医学
心肌梗塞
心脏病学
内科学
缺血
输血
心肌缺血
作者
Andrew P. DeFilippis,J. Dawn Abbott,Brandon M. Herbert,Marnie Bertolet,Bernard R. Chaitman,Harvey D. White,Andrew M. Goldsweig,Tamar S. Polonsky,Rajesh Gupta,Caroline Alsweiler,Johanne Silvain,Pedro Gabriel Melo de Barros e Silva,Graham S. Hillis,Benoit Daneault,Meechai Tessalee,Mark Menegus,Sunil V. Rao,Renato D. Lópes,Paul C. Hébert,John H. Alexander
出处
期刊:Circulation
[Lippincott Williams & Wilkins]
日期:2024-08-29
卷期号:150 (23): 1826-1836
被引量:3
标识
DOI:10.1161/circulationaha.124.071208
摘要
BACKGROUND: The MINT trial (Myocardial Ischemia and Transfusion) raised concern for harm from a restrictive versus liberal transfusion strategy in patients with acute myocardial infarction (MI) and anemia. Type 1 and type 2 MI are distinct pathophysiologic entities that may respond differently to blood transfusion. This analysis sought to determine whether the effects of transfusion varied among patients with a type 1 or a type 2 MI and anemia. The authors hypothesized that the liberal transfusion strategy would be of greater benefit in type 2 than in type 1 MI. METHODS: The authors compared rates of death or MI at 30 days in patients with type 1 (n=1460) and type 2 (n=1955) MI and anemia who were randomly allocated to a restrictive (threshold, 7–8 g/dL) or a liberal (threshold, 10 g/dL) transfusion strategy.
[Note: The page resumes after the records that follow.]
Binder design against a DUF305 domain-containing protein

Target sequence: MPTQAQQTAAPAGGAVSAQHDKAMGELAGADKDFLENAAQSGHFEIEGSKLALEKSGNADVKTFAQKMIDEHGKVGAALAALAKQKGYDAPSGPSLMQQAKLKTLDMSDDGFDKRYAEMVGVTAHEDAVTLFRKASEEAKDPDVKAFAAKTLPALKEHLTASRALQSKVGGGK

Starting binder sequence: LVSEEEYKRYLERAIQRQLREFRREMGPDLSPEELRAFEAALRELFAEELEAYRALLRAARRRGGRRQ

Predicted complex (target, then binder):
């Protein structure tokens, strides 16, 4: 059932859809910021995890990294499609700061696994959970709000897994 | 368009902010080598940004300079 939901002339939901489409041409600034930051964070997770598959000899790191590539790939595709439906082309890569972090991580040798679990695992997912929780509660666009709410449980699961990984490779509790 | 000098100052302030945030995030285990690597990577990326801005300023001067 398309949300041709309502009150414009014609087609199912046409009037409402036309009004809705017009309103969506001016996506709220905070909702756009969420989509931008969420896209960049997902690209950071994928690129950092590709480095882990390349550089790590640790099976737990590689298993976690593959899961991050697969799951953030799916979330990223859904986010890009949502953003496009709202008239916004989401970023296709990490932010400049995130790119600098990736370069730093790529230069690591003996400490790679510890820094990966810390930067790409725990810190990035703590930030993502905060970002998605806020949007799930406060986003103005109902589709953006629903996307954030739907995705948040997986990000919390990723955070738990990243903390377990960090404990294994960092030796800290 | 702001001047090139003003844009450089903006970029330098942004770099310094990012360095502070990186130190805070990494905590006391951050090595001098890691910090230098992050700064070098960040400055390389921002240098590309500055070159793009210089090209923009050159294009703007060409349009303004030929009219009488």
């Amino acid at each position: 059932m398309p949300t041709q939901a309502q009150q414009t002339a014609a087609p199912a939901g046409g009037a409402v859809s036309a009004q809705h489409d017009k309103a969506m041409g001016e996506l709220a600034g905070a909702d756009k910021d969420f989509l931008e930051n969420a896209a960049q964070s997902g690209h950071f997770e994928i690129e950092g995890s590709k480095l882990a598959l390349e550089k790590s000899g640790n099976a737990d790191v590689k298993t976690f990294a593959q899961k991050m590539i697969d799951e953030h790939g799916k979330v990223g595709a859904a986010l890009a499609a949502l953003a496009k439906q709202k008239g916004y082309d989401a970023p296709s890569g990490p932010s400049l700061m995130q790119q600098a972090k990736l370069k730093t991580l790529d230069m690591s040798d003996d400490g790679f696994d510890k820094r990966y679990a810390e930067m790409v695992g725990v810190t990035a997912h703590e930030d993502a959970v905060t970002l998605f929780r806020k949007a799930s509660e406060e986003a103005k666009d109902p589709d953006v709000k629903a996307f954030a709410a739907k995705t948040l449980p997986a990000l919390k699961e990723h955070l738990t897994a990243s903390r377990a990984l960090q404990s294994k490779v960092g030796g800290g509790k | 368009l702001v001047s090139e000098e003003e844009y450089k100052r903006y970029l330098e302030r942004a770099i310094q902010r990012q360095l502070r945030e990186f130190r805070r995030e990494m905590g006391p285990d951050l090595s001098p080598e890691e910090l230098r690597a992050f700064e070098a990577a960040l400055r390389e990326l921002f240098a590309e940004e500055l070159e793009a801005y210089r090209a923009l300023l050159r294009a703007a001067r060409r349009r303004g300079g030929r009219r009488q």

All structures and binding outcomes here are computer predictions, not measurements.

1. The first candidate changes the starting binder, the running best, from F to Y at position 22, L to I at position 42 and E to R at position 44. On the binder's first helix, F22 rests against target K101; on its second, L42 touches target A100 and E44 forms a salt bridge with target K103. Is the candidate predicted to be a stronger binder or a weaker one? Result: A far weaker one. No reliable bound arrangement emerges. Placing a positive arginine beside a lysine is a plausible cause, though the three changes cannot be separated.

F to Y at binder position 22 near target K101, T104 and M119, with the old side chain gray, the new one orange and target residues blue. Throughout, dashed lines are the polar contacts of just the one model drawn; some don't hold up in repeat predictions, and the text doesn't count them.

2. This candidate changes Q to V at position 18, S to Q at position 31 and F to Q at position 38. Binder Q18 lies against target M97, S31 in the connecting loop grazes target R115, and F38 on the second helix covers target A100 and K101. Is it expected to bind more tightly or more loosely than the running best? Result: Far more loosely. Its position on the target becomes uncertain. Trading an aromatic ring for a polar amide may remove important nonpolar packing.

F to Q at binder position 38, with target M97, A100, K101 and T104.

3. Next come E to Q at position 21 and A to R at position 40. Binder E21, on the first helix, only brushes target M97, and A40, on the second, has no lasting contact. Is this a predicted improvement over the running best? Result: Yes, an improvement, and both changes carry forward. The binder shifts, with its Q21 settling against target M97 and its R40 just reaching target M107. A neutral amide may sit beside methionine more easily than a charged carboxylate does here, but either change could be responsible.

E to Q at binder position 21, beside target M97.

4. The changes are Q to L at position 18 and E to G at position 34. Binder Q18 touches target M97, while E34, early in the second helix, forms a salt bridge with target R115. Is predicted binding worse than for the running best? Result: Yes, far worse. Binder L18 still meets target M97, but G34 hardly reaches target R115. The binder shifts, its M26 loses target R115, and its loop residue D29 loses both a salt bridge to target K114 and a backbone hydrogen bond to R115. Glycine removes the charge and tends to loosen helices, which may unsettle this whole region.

RESULTS: The primary outcome of death or MI was observed in 16% of type 1 MI and 15.4% of type 2 MI patients. The rate of death or MI was higher in patients with type 1 MI randomized to a restrictive (18.2%) versus liberal (13.8%) transfusion strategy (relative risk [RR], 1.32 [95% CI, 1.04–1.67]) with no difference observed between the restrictive (15.8%) and liberal (15.1%) transfusion strategies in patients with type 2 MI (RR, 1.05 [95% CI, 0.85–1.29]). The test for a differential effect of transfusion strategy by MI type was not statistically significant ( P interaction = 0.16). CONCLUSIONS: The concern for harm with a restrictive transfusion strategy in patients with acute MI and anemia raised in the MINT primary outcome manuscript may be more apparent in patients with type 1 than type 2 MI. REGISTRATION: URL: https://www.clinicaltrials.gov ; Unique identifier: NCT02981407.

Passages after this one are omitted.